**DESCRIPTION OF THE TASK:** From the listing below, copy out every line where the word "PilT" appears.

**INPUT DATA:**
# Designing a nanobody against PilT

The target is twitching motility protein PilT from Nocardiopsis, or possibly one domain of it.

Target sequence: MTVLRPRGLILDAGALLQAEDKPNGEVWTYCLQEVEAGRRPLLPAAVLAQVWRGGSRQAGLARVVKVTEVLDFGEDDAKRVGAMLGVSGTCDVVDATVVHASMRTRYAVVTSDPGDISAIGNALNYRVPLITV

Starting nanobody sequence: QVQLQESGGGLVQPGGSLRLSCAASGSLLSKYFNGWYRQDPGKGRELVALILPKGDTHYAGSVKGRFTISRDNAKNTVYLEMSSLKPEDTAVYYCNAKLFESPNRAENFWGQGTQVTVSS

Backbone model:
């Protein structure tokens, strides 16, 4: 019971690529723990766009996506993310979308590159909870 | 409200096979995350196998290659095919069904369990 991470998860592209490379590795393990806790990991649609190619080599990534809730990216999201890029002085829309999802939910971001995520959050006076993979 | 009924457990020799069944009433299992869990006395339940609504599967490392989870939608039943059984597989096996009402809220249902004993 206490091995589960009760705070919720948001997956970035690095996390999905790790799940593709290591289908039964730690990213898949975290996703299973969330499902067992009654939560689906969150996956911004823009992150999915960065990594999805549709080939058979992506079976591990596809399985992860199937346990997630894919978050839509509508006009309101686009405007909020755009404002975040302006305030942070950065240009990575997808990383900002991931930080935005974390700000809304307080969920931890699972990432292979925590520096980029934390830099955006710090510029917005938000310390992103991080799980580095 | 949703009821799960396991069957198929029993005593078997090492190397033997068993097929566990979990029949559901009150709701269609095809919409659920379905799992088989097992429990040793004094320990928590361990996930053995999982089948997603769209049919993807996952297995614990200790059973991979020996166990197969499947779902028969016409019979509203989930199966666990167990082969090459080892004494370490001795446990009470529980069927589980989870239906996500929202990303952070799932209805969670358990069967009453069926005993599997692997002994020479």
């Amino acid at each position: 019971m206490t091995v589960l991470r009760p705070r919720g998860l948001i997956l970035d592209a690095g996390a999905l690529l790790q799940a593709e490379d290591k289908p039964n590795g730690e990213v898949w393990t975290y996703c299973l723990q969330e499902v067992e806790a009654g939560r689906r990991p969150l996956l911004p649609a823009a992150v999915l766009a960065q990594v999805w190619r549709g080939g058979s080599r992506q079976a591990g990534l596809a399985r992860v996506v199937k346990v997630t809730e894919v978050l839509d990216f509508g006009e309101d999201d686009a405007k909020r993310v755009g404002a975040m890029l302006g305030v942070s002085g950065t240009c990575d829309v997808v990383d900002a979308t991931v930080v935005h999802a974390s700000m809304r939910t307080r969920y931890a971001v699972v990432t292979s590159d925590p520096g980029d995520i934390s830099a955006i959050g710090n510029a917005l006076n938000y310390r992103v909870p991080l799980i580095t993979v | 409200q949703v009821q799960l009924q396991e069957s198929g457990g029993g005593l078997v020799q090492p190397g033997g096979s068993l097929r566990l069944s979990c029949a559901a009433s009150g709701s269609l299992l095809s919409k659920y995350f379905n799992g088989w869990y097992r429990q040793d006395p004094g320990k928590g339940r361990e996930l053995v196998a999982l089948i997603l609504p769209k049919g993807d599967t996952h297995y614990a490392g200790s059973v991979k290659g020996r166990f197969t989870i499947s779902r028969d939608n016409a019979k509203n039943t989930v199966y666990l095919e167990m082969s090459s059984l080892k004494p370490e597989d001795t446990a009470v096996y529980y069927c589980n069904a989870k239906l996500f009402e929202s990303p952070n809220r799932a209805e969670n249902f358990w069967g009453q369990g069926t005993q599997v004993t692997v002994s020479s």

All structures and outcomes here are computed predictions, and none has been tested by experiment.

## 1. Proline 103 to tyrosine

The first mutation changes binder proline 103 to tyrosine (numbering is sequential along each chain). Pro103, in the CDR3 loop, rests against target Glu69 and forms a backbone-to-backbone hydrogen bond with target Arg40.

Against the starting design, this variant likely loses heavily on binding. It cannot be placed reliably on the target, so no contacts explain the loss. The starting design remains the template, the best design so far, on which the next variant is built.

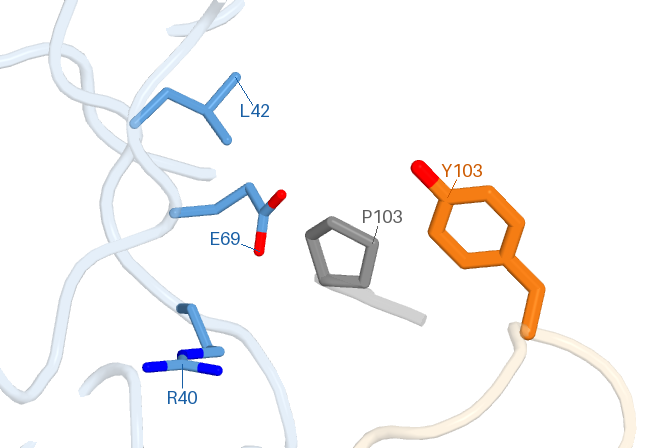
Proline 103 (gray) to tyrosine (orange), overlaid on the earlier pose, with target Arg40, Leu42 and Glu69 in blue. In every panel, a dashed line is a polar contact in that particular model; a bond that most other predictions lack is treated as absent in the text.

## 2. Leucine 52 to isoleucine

**SOLVED EXERCISE:**
# Designing a nanobody against PilT
The target is twitching motility protein PilT from Nocardiopsis, or possibly one domain of it.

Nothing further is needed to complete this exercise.